To be honest, I’m always pretty damning of ‘shit lit’. You know, holiday reads - that kind of vibe. I get bored of it, I find it slow and poorly written and generally…pretty stupid. Which is mean of me, but honest. And I have to say, when this book was leant to me whilst I was on work experience at Hodder and Stoughton, under the premise of ‘oh, if you like baking, you should read this’, I was a bit… well… dubious.
I eat my words. And take all those feelings back.
Sarah Vaughan creates well rounded, troubled, yet truly ‘human’ and ‘relatable’ characters in her novel. By telling the narrative through varying character’s points of view – even through the writing and posthumous narrative of Kathleen Eaden herself – you get to know the characters in depth and really associate with them. I loved them all in their own way, and found myself championing certain characters to win, or getting infuriated with them when they dropped sponges or messed up their choux pastry.
Okay, it is a bit pithy. But that’s part and parcel of baking is it not? The Great British Bake Off is my favourite TV programme, but it’s the epitome of pithy. The dramatic catastrophes are so middle class, but that’s why we all love it, no? I mean there’s nothing more middle class really than watching people bake various different breads for an hour is there? Unless you actually pop out to John Lewis, and buy a new sofa and state of the art TV to watch it on.
Reading The Art of Baking Blind was like my guilty pleasure that is watching Bake Off. Be it in the bath, before bed, on a rainy Sunday, or my commute, I could just pick up this book and share my love of baking with these strangers, but also become involved in their lives. The fact I did genuinely feel so involved is pure commendation to Vaughan’s writing.

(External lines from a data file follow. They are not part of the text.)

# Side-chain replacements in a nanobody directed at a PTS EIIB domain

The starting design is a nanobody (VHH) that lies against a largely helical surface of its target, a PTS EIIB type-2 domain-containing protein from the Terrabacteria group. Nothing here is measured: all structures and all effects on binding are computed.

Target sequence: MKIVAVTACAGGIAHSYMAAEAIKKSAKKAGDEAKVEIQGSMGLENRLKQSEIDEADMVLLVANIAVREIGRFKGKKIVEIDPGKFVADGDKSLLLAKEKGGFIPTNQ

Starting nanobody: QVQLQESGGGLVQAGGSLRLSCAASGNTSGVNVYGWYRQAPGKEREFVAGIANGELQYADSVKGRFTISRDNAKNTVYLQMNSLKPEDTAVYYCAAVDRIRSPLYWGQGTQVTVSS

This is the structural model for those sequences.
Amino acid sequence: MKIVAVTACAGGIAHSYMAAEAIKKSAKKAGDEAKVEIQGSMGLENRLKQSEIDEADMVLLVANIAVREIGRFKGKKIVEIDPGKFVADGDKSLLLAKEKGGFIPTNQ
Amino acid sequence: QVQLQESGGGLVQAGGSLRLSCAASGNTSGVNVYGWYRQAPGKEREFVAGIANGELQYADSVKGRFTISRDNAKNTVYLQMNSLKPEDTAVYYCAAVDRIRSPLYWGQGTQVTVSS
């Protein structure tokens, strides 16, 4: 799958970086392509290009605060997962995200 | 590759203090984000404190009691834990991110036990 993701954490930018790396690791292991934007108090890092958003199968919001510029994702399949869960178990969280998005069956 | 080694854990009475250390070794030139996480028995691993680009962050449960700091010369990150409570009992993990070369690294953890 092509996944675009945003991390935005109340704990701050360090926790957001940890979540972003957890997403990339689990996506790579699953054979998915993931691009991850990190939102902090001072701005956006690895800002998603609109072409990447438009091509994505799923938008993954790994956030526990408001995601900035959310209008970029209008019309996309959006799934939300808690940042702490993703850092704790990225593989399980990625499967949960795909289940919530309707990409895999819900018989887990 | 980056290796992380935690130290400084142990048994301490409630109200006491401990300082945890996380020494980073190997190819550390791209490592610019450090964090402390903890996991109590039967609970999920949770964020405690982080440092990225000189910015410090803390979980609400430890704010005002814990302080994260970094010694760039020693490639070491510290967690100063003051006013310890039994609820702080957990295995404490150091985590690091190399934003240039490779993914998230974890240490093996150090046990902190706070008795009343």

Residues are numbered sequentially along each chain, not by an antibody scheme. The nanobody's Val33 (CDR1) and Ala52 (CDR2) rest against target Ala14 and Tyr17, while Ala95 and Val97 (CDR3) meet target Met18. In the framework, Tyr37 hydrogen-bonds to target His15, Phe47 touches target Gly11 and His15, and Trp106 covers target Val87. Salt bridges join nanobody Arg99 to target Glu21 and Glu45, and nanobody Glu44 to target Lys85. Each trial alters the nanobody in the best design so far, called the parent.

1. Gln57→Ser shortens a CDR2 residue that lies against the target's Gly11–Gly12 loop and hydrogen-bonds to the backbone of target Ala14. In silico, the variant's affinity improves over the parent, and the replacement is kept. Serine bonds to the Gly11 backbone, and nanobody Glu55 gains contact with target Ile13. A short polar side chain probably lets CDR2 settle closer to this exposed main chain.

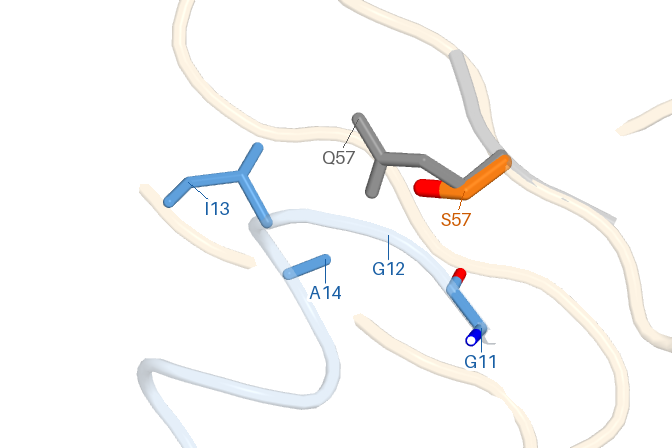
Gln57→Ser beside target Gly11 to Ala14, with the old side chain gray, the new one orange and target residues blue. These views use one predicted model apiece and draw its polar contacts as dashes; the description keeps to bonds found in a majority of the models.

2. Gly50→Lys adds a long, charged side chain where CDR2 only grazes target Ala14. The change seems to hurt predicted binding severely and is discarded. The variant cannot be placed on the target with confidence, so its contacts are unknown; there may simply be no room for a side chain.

I could rave about this book all day. I read it from front to cover in less than a week and would recommend it to pretty much everyone. If you’ve ever baked a cake, buy it. If you’ve ever watched an episode of Bake Off and enjoyed it, buy it. If you like chick lit about rocky marriages, unruly children and deep dark secrets, buy it. Basically, just buy it. And read it. And I promise you, you’ll love it.